--- INFORMATION SHOWN ---

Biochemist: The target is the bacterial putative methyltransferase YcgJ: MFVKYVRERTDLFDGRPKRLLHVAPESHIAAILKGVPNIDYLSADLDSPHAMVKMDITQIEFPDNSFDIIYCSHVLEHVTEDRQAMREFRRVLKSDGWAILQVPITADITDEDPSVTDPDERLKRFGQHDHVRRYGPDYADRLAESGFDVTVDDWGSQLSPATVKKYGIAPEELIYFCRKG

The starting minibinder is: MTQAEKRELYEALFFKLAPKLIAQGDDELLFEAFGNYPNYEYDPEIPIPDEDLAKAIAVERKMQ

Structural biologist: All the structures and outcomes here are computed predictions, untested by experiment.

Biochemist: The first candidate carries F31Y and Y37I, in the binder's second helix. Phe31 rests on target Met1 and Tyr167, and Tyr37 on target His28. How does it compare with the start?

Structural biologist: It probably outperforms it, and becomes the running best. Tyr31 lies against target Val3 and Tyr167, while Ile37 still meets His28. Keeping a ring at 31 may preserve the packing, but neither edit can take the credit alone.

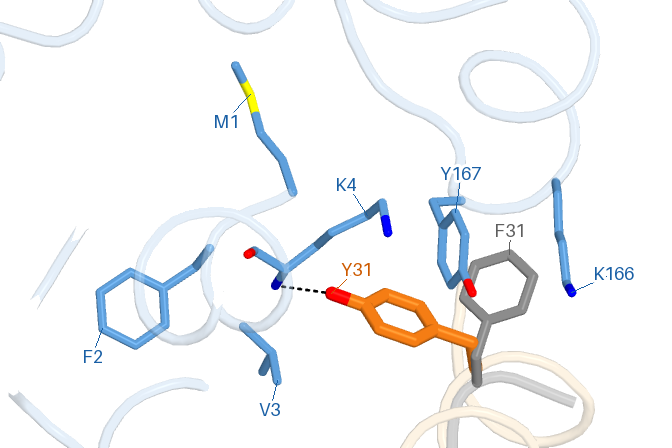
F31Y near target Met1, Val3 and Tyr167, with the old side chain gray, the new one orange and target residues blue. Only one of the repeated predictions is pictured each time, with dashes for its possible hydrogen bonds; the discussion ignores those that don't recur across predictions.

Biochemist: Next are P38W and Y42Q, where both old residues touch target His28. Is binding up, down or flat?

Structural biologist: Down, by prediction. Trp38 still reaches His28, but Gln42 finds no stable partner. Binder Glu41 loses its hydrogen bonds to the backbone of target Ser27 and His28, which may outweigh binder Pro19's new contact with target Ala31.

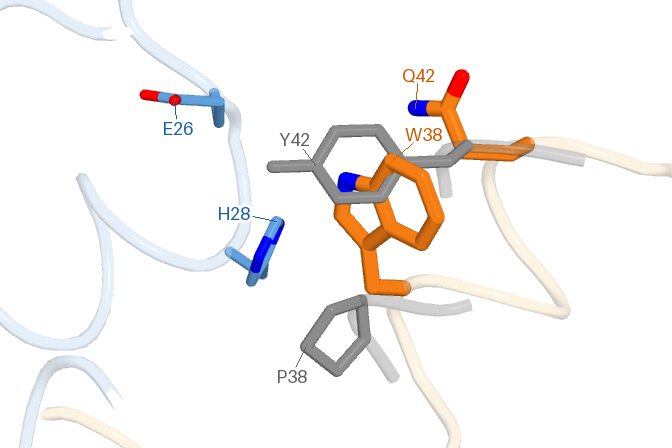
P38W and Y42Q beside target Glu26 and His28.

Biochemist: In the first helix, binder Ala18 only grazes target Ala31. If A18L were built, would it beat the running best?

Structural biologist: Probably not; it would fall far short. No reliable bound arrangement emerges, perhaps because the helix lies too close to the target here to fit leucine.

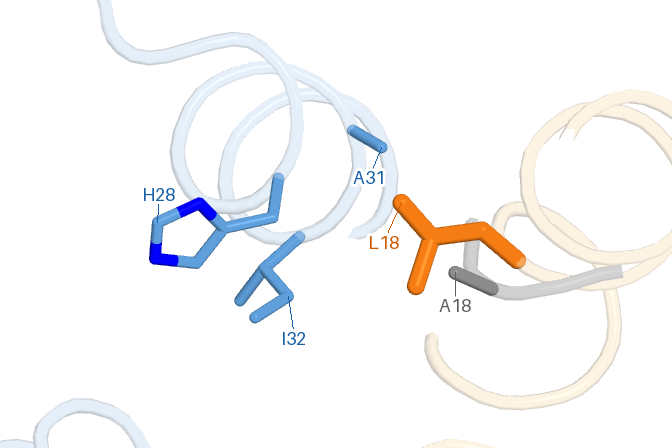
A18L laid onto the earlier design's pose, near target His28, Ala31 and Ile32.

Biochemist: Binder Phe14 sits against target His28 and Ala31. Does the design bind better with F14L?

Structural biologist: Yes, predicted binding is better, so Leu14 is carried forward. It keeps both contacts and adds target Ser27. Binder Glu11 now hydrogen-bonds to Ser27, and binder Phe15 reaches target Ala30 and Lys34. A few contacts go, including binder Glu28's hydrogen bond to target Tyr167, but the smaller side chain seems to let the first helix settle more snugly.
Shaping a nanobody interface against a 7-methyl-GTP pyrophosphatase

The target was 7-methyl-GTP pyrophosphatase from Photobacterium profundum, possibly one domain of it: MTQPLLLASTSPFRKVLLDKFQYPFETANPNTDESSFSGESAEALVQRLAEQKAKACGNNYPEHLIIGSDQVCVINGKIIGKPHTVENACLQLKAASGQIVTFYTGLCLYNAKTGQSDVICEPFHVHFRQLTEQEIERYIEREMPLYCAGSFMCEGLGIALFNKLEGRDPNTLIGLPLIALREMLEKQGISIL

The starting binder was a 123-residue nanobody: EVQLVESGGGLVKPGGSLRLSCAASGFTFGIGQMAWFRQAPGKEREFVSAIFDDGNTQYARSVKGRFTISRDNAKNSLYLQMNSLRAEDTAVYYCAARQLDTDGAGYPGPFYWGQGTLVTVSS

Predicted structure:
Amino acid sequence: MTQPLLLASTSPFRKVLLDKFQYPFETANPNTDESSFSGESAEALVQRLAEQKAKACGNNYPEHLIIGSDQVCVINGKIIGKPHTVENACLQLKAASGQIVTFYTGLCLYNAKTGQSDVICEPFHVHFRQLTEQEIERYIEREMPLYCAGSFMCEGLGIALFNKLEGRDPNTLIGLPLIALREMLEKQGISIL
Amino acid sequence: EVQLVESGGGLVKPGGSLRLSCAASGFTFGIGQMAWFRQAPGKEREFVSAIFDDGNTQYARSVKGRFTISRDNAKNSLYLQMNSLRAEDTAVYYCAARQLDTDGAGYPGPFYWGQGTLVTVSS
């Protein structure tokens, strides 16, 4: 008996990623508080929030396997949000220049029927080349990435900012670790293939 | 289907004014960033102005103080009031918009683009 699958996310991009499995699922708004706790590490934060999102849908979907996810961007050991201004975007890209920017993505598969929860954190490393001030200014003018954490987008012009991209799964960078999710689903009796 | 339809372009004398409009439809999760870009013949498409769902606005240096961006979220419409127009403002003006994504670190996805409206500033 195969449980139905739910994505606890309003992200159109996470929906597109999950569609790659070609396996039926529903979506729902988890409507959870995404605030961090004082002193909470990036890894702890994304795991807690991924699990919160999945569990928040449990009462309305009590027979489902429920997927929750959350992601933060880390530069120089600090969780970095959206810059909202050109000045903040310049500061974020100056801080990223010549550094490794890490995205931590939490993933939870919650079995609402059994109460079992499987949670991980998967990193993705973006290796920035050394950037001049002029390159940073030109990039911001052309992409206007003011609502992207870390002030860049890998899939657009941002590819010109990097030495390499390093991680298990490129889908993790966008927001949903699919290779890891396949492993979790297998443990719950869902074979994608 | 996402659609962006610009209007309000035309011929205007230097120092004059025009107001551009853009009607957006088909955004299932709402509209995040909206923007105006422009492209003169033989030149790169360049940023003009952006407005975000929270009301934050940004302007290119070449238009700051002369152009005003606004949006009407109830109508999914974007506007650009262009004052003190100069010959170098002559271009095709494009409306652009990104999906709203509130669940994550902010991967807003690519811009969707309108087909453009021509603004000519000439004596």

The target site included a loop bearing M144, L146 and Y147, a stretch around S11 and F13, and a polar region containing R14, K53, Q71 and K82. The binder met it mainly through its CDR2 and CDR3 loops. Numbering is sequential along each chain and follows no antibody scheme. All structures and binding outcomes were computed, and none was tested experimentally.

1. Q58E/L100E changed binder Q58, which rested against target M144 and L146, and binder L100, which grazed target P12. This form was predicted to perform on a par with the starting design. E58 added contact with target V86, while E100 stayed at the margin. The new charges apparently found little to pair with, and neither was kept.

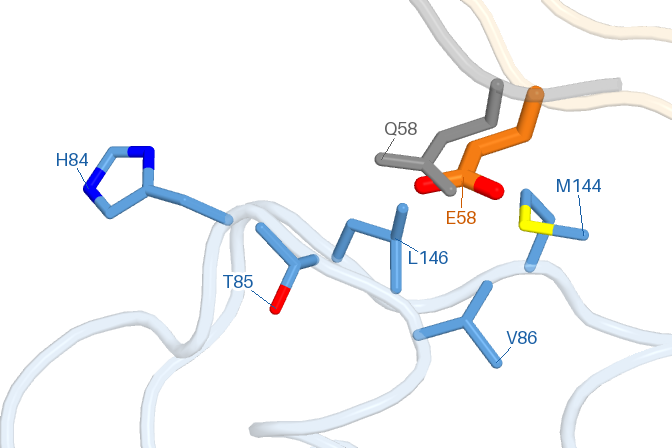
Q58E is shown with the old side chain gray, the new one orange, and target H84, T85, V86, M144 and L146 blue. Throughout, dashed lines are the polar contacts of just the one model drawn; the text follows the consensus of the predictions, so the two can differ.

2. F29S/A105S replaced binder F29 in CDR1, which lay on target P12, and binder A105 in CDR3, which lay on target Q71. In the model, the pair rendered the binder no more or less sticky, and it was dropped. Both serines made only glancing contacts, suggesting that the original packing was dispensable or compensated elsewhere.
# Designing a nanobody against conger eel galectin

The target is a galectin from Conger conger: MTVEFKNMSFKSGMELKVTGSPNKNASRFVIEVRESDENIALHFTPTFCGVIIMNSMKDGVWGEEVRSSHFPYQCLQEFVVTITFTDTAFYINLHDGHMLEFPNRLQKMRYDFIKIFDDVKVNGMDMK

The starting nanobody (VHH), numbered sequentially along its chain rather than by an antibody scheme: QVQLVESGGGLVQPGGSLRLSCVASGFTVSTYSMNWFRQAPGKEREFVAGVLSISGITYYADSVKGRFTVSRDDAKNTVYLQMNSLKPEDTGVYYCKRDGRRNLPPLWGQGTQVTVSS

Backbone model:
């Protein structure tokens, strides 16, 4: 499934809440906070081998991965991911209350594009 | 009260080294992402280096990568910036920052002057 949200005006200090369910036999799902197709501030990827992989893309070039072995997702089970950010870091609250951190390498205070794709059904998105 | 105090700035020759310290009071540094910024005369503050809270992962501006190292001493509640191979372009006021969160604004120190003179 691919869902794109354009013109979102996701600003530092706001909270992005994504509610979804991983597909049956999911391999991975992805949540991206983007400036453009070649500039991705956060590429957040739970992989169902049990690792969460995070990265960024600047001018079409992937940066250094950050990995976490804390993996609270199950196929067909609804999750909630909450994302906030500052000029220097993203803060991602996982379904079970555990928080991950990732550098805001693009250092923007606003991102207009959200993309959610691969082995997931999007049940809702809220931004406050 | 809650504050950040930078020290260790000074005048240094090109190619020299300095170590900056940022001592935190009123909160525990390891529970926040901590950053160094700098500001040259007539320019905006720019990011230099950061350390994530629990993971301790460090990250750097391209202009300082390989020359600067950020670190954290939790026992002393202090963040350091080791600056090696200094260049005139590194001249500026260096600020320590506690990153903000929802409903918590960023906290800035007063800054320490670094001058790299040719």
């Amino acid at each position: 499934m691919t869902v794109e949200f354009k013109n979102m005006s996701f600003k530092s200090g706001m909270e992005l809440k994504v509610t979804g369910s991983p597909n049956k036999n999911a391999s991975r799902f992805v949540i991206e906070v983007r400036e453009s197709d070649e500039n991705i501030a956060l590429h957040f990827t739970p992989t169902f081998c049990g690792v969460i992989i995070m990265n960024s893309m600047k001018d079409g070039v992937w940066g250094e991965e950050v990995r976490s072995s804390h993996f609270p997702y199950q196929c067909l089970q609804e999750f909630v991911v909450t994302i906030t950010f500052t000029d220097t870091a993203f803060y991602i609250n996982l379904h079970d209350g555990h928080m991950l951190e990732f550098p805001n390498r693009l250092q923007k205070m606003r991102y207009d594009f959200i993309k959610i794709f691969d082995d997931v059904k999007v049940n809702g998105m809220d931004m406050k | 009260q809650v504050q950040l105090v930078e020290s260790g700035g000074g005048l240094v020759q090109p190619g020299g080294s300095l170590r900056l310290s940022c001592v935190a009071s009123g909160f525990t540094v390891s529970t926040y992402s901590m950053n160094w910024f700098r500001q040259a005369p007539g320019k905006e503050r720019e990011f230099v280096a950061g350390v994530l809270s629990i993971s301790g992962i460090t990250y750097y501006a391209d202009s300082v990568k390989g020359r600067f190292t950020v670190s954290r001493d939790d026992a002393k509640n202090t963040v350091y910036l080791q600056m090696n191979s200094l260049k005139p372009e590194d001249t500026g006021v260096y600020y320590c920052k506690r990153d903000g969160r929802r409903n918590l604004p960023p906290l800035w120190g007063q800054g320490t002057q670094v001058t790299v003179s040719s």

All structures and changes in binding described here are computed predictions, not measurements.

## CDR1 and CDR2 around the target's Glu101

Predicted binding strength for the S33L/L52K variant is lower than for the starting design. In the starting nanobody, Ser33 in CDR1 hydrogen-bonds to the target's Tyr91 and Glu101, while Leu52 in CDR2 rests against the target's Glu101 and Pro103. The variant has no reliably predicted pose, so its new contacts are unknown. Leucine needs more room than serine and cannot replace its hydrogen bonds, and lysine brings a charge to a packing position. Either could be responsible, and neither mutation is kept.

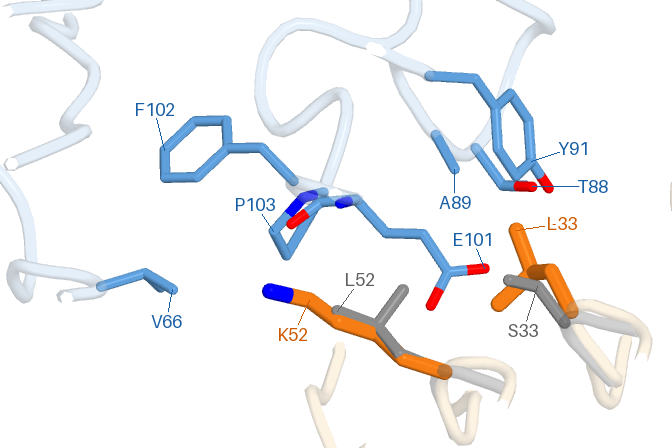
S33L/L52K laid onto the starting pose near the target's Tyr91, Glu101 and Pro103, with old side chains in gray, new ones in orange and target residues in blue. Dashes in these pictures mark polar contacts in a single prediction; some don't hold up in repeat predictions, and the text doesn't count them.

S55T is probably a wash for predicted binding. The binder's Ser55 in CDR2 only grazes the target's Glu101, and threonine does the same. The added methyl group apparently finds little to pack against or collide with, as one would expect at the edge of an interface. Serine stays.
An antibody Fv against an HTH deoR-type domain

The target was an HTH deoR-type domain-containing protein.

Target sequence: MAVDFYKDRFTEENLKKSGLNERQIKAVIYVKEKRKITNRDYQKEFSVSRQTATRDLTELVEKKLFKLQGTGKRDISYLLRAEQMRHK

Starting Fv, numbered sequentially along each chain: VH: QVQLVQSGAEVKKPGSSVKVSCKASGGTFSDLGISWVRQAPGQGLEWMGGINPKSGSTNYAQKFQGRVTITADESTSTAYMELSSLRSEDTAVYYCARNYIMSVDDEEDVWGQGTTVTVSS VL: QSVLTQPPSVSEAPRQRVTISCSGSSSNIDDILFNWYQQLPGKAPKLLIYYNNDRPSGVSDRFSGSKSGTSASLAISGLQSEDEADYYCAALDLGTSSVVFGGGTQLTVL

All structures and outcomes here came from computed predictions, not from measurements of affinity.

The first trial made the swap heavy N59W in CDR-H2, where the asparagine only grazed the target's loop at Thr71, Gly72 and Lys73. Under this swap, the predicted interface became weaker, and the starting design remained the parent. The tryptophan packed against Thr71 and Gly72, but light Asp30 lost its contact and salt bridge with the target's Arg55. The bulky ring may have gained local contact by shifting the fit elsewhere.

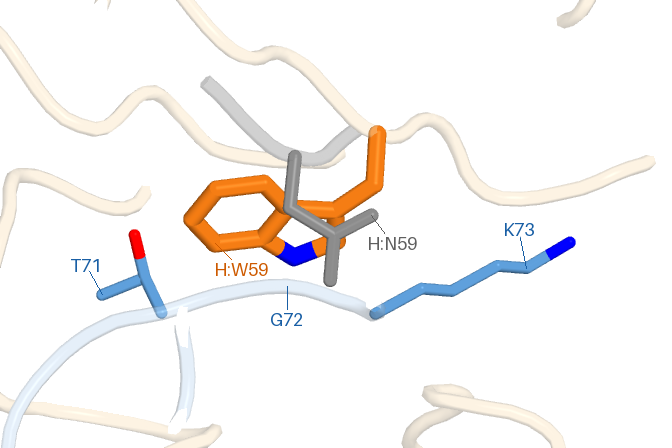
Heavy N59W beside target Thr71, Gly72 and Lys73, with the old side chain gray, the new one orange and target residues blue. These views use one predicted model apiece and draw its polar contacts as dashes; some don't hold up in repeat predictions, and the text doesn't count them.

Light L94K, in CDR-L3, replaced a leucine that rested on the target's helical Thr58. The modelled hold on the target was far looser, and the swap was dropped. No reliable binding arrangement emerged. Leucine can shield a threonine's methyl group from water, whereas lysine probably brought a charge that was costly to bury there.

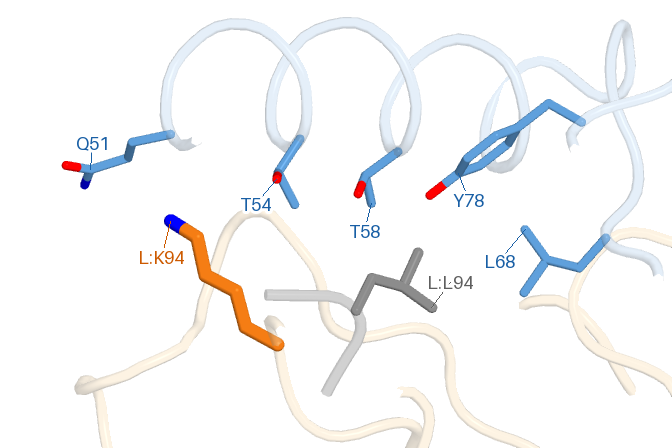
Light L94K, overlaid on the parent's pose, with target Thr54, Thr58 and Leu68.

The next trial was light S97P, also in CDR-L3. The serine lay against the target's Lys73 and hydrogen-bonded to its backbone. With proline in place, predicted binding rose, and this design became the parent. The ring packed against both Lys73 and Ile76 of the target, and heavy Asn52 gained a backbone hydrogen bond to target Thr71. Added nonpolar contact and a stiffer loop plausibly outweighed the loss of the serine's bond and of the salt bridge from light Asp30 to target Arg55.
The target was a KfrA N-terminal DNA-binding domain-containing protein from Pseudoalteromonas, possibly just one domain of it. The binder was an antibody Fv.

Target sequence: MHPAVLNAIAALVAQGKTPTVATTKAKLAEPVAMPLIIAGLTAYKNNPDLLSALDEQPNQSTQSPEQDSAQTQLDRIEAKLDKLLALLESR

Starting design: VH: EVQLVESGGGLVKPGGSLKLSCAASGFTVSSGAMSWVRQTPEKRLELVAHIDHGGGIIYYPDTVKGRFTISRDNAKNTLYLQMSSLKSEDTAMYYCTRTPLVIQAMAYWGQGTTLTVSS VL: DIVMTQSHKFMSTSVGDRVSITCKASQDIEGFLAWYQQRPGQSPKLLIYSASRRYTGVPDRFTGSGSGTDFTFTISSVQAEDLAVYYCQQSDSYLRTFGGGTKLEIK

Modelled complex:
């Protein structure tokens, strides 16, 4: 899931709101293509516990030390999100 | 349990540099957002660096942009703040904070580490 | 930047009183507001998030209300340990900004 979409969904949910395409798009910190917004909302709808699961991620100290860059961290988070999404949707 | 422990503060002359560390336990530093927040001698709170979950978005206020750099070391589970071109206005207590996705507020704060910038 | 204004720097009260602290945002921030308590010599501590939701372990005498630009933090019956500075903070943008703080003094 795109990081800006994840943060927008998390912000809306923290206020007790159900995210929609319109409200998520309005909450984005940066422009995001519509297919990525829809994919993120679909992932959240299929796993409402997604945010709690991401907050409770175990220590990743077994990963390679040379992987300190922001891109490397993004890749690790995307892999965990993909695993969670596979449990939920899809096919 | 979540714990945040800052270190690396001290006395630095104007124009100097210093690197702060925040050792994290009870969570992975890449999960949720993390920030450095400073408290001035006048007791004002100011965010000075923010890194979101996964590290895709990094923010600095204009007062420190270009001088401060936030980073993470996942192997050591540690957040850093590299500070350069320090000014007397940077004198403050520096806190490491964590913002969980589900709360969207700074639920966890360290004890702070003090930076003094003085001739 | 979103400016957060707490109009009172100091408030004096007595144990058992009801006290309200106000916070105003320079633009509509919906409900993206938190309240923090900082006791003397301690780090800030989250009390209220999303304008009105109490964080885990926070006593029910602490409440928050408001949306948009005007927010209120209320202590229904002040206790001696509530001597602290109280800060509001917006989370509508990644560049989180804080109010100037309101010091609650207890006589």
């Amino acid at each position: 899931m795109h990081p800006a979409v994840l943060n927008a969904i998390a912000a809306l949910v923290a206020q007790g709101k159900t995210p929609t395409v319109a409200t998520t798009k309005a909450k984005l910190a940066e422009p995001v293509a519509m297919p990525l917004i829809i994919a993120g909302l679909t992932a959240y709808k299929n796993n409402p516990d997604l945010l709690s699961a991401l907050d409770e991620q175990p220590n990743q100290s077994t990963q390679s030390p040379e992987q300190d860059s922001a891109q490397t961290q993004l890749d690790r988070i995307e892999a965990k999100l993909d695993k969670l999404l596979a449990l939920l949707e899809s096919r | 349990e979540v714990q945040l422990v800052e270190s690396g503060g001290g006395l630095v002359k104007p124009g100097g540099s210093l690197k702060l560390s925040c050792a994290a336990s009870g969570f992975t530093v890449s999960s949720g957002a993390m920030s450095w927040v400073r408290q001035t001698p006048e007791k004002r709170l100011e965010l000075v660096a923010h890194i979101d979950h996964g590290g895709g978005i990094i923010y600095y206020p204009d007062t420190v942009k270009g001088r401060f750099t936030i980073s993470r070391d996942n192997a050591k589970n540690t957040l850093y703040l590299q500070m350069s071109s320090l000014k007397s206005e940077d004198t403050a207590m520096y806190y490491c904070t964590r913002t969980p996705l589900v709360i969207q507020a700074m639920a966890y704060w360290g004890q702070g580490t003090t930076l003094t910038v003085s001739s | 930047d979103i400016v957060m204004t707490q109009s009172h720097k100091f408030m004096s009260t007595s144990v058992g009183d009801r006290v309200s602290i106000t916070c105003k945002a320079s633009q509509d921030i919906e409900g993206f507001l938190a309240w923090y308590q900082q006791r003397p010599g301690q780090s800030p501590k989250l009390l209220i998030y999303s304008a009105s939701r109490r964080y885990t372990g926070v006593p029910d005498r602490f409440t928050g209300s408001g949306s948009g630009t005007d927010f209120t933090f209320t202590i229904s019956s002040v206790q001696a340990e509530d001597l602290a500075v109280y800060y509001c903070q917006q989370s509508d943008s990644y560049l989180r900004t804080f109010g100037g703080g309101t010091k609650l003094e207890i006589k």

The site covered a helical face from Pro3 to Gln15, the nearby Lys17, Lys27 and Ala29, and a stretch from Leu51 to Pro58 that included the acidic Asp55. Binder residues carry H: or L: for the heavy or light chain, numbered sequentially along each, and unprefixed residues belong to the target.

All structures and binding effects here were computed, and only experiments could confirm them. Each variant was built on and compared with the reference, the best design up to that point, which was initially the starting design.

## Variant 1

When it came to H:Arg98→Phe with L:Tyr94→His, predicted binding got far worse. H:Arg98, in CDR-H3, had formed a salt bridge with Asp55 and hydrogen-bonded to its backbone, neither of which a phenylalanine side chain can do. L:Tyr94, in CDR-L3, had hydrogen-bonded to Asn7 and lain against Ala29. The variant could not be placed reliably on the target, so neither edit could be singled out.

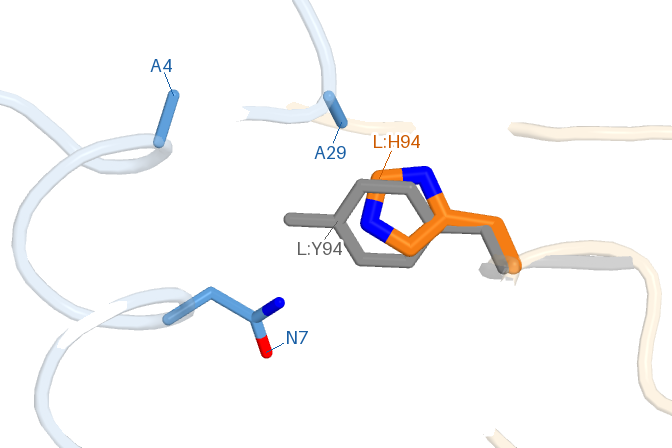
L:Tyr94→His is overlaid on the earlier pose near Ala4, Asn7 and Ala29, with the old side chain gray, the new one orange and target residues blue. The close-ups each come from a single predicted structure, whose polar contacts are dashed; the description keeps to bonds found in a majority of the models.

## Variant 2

---

◆ ASSIGNMENT
Reproduce exactly the lines that run from the start of the records to the line with "The starting minibinder", both included.

◆ TASK SOLUTION
Biochemist: The target is the bacterial putative methyltransferase YcgJ: MFVKYVRERTDLFDGRPKRLLHVAPESHIAAILKGVPNIDYLSADLDSPHAMVKMDITQIEFPDNSFDIIYCSHVLEHVTEDRQAMREFRRVLKSDGWAILQVPITADITDEDPSVTDPDERLKRFGQHDHVRRYGPDYADRLAESGFDVTVDDWGSQLSPATVKKYGIAPEELIYFCRKG

The starting minibinder is: MTQAEKRELYEALFFKLAPKLIAQGDDELLFEAFGNYPNYEYDPEIPIPDEDLAKAIAVERKMQ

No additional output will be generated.